Ho fatto un sogno. Anzi era un incubo. Ho sognato che Donald Trump vinceva le elezioni. E forse, ora che leggete, le ha vinte davvero. In quel caso potete risparmiarvi il pistolotto che segue. Oppure riavvolgere il nastro e andare avanti, riassaporando con me la beata ingenuità degli ignari. Nel sogno Trump aveva chiome particolarmente fluenti e colorito fluo, come nelle peggiori applicazioni di terra arancio-salmone e di self-tan delle noi adolescenti in trip da pennello kabuki e diidrossiacetone. Non si capisce come gli anni Ottanta siano finiti per tutti, meno che per lui.

Donald e le sue donne

Gridava Lets' make America great again!, agguantando supporter femmina per le mutande, veterani per la canna del fucile, obesi per la collottola e messicani per il cinturone, ignorando di averli apostrofati un giorno «criminali, trafficanti di droga e stupratori». Melania era in rosa pussy-cat, Ivanka in tailleur panna. Tutte le altre in tenuta da conigliette di Playboy. La gente applaudiva entusiasta, mentre su un mega-schermo Hillary singhiozzava guardando sconsolata la volta di cristallo intatto e irraggiungibile sopra di lei, con una mazza da baseball in mano e una platea di star in tenuta da Oscar ammutolite intorno a lei.

L'ingresso trionfale alla Casa Bianca

L'ingresso alla Casa Bianca lo ricordo particolarmente suggestivo. Arrivo in limousine con corteo variopinto di ex mogli, figli di primo e secondo letto, suocere a carico, babysitter, avvocati divorzisti e comitato d'accoglienza di giovani stagiste pronte a tutto. Fattorini in livrea scaricavano carovane di bauli Luiuittòn con la solerzia e il fiatone che ho visto solo tra i colleghi del clan Kardashian. Sul cupolone della celebre dimora svettava, accanto allo stendardo della patria, la scritta al neon Trump House e sotto un cartello, Oval Office Mall, mid-season sale: mettevano in saldo gli abiti Michelle, passata di colpo dai Versace d'ordinanza ai Top shop di serie, senza ambizioni da griffe.

Le sue prime mosse da presidente

Tra i primi provvedimenti del suo mandato: estensione del porto d'armi sotto i 5 anni, esclusione dai pubblici uffici dei portatori di sovrappeso e cellulite, espulsione immediata di arabi, siriani, afghani, gente con fototipo 5-6 e altri potenziali jihadisti, privatizzazione selvaggia della sanità anche per le fasce deboli e poco produttive – soprattutto per loro: e chi sono io, Babbo Natale? – quote rose. 

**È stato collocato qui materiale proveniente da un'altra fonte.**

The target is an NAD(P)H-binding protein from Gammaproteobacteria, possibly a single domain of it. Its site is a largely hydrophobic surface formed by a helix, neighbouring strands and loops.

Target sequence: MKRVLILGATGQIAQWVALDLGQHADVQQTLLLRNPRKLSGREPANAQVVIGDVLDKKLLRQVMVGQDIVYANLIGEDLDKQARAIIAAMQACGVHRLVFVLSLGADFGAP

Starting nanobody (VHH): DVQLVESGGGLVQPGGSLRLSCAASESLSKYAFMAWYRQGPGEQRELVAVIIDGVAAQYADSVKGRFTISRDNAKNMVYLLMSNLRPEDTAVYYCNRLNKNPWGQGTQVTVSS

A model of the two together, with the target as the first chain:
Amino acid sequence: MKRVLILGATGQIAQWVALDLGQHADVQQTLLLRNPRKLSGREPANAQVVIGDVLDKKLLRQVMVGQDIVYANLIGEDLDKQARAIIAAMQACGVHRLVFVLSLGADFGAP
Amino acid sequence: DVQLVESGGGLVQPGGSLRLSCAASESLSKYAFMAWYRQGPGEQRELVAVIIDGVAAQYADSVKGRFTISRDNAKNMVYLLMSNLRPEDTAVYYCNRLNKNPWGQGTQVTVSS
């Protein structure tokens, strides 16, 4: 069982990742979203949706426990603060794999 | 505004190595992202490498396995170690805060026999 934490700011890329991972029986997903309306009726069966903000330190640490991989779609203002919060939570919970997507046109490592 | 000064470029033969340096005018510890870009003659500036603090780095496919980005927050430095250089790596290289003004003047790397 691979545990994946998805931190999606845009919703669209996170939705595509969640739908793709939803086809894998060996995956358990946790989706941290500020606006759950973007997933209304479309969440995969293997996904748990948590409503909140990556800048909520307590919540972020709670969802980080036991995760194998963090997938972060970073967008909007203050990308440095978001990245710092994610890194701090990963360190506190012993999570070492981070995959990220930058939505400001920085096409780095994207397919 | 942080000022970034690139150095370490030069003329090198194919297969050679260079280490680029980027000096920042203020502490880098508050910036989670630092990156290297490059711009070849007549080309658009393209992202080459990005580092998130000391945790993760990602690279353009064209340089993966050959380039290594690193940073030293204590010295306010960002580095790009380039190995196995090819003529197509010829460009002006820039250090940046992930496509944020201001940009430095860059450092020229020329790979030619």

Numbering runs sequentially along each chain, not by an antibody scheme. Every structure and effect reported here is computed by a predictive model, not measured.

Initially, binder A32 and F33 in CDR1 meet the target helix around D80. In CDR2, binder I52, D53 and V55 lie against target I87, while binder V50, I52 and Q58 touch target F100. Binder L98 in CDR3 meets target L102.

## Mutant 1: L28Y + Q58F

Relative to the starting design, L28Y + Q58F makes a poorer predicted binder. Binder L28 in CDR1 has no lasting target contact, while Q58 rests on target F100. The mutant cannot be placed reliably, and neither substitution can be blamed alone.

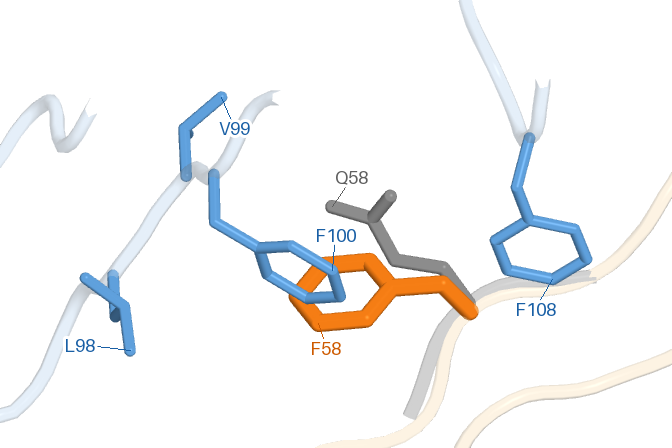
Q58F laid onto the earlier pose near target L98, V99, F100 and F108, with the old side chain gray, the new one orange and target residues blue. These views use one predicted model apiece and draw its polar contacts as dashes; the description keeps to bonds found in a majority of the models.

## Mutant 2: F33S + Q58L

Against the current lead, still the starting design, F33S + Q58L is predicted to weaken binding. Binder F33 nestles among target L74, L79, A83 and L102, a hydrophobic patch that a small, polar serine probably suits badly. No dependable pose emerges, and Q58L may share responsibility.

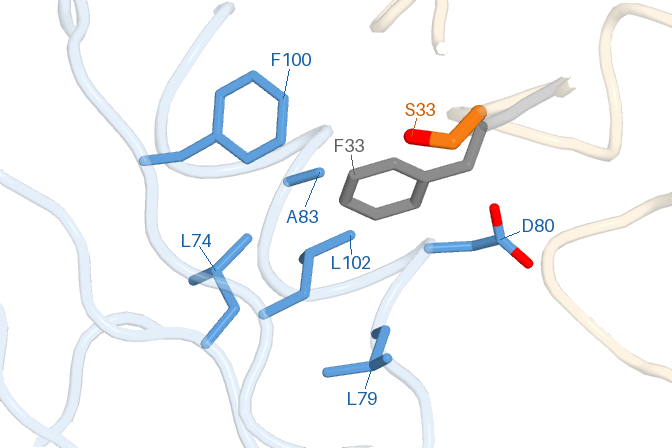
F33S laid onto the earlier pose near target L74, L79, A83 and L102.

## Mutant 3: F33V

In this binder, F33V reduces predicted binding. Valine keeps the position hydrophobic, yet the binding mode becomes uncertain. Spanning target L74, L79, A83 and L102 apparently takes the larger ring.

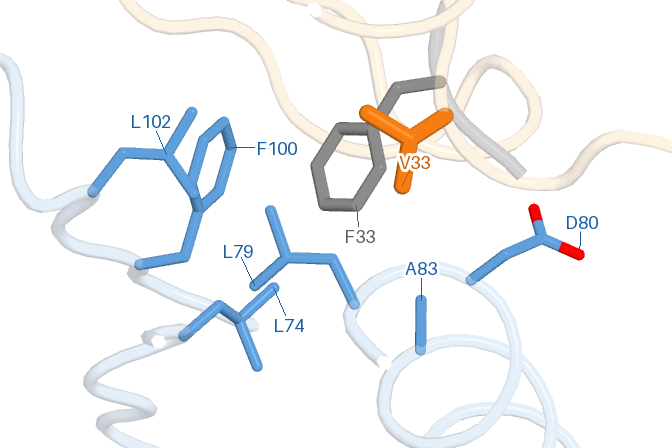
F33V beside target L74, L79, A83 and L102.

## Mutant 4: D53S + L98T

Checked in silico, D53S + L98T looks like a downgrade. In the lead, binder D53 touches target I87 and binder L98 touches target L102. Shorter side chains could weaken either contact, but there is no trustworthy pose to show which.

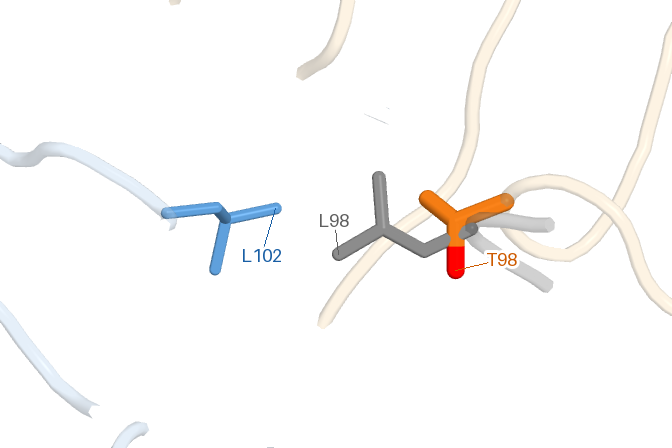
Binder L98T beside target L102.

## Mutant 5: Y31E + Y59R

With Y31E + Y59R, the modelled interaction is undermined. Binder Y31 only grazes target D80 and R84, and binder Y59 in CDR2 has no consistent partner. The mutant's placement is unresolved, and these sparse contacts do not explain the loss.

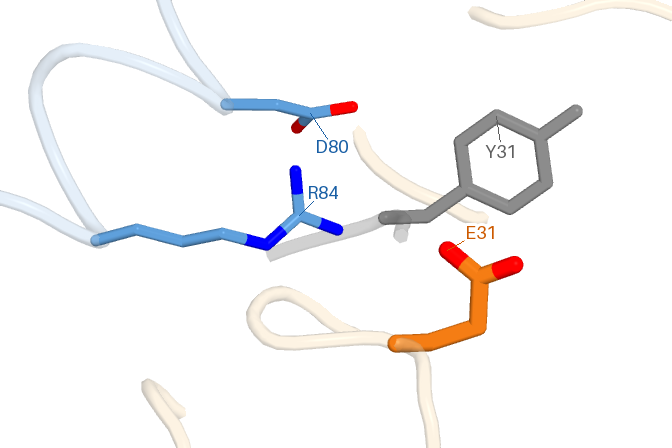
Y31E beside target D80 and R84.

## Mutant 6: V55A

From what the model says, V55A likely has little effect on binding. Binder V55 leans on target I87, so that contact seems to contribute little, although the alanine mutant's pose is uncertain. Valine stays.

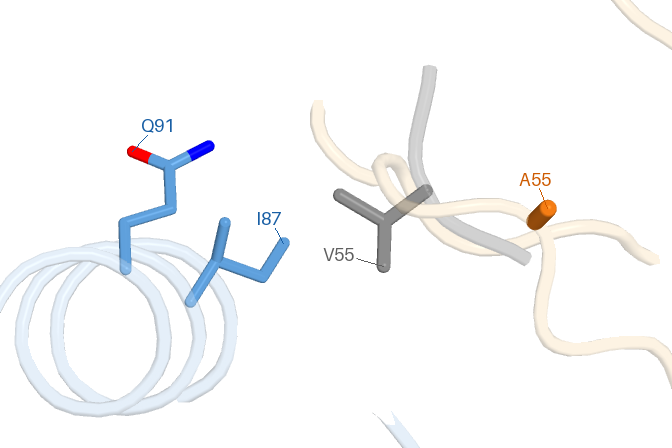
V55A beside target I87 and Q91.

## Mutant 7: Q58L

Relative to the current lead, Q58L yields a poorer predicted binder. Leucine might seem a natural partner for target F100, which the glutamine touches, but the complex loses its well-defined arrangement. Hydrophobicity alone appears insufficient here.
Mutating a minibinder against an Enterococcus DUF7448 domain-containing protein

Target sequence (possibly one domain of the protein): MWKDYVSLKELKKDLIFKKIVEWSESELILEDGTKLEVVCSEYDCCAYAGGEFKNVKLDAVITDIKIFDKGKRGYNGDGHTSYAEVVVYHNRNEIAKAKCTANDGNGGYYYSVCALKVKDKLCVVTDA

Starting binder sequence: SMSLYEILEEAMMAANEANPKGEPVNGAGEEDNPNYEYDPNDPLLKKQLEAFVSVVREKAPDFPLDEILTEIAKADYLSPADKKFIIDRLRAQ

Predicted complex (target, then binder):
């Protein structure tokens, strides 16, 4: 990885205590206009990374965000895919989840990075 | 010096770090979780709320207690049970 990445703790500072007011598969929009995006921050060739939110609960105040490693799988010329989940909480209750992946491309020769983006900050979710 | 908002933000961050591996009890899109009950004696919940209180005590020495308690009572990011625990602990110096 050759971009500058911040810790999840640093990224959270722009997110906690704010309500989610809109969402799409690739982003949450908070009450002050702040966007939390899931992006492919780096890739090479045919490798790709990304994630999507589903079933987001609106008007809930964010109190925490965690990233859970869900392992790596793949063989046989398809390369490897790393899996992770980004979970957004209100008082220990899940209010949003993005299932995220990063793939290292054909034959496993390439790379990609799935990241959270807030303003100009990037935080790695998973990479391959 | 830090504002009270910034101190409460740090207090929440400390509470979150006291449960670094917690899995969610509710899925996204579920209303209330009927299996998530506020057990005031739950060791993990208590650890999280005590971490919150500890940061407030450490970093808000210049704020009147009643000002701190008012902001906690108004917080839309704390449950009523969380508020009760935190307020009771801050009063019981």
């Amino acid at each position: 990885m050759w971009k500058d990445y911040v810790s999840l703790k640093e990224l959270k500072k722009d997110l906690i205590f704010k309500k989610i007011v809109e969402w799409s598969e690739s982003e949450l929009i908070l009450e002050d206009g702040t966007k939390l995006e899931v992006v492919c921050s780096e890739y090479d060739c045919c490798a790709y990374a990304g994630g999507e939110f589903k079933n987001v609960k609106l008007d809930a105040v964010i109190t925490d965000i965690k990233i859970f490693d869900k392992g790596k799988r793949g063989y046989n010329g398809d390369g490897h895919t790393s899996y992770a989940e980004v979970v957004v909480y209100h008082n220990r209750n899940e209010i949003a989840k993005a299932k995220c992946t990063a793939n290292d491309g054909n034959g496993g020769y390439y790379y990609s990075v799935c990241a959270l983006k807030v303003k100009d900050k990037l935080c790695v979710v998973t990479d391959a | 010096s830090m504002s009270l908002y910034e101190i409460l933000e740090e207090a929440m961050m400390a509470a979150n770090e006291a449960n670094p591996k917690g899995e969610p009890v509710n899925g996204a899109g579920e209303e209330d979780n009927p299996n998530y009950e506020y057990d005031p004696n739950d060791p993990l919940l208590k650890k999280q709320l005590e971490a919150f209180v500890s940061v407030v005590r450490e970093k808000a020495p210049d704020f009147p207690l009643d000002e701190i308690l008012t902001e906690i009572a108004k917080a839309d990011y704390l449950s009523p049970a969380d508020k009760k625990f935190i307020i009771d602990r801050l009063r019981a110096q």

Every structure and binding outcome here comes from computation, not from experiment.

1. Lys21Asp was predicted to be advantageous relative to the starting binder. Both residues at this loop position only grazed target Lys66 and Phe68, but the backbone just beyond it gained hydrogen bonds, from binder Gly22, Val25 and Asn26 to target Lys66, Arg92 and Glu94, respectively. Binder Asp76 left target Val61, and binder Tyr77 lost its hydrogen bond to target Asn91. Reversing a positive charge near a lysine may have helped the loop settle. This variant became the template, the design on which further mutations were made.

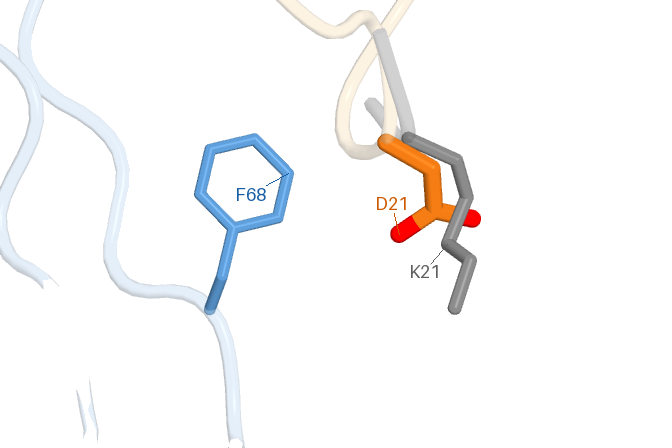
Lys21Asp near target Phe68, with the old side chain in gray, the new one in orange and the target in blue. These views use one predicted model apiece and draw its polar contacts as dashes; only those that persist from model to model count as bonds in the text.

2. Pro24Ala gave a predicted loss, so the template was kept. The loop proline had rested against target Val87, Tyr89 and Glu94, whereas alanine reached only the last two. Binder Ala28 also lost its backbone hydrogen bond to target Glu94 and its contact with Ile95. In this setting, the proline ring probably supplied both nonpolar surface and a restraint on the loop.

Bill Clinton tornava a suonare il sax

La voce quote rosa si riferiva a una serie di agevolazioni per il lavoro femminile, previa formazione e master su YouPorn. Putin diventava il suo Bff (best friend forever), fino a quandola megalomania dell'uno non cozzava con la mitomania dell'altro e si scocciavano di giocare a Risiko solo in due, decidendo di cedere ad Assad la Kamchatka in cambio di una bella guerra globale. L'Onu contava come il due di picche. Renzi non si sentiva più «l'amico degli Usa»e si vedeva anche meno bellino, cosa che minava la sua autostima e quindi il peso dell'Italia all'estero. Bill Clinton tornava a suonare il sax. Hillary a fare la nonna, con grande scorno delle femministe, e di tutte quelle che avevano creduto nel girl power. Lena Dunham cambiava sesso. Beyoncé lasciava Jay-Z e buttava i limoni dal frigo. Poi mi sono svegliata. O forse no.